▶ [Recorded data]
■ ■ ■ ■ ■ ■ ■

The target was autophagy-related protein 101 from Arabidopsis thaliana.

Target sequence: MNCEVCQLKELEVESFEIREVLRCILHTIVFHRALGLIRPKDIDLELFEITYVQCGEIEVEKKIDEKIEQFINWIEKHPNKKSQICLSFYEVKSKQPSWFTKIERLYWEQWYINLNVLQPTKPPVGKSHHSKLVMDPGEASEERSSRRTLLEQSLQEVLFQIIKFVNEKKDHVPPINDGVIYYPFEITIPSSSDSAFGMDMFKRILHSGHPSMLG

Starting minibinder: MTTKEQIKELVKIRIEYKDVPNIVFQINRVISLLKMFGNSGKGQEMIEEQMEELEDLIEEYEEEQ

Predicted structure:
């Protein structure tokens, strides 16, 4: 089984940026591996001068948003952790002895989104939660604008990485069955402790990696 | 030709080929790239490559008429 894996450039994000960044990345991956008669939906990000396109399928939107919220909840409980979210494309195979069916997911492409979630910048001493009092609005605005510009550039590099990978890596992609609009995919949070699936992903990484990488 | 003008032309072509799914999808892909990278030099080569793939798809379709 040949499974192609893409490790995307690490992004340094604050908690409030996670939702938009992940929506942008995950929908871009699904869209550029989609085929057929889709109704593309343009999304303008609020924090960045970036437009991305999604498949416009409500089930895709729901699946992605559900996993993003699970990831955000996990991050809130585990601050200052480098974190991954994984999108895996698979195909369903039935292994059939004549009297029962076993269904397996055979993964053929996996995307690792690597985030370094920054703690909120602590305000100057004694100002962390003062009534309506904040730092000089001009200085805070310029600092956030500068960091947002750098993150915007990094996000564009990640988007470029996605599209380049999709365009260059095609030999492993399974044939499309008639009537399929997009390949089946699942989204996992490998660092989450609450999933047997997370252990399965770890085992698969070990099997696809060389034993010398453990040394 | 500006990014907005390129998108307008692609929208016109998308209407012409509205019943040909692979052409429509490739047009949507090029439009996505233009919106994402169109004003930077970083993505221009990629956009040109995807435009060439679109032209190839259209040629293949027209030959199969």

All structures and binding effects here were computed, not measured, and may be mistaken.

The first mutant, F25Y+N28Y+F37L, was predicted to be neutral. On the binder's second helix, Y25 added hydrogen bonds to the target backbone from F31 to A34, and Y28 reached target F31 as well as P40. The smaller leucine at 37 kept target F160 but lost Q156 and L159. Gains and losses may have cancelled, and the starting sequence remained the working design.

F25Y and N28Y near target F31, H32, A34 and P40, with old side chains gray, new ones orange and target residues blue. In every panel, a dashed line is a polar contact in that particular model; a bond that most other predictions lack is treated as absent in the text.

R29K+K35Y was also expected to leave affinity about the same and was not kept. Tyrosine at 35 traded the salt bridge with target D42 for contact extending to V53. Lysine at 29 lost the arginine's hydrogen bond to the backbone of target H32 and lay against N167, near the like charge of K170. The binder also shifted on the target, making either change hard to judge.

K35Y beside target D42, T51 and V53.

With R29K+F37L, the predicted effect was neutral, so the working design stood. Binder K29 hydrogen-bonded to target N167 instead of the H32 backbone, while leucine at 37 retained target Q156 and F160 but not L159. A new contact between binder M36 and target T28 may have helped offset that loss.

■ ■ ■ ■ ■ ■ ■

▶ [To do] Within the entries, determine the count of lines containing the string "backbone" and output it alone.

▶ [Output below] 3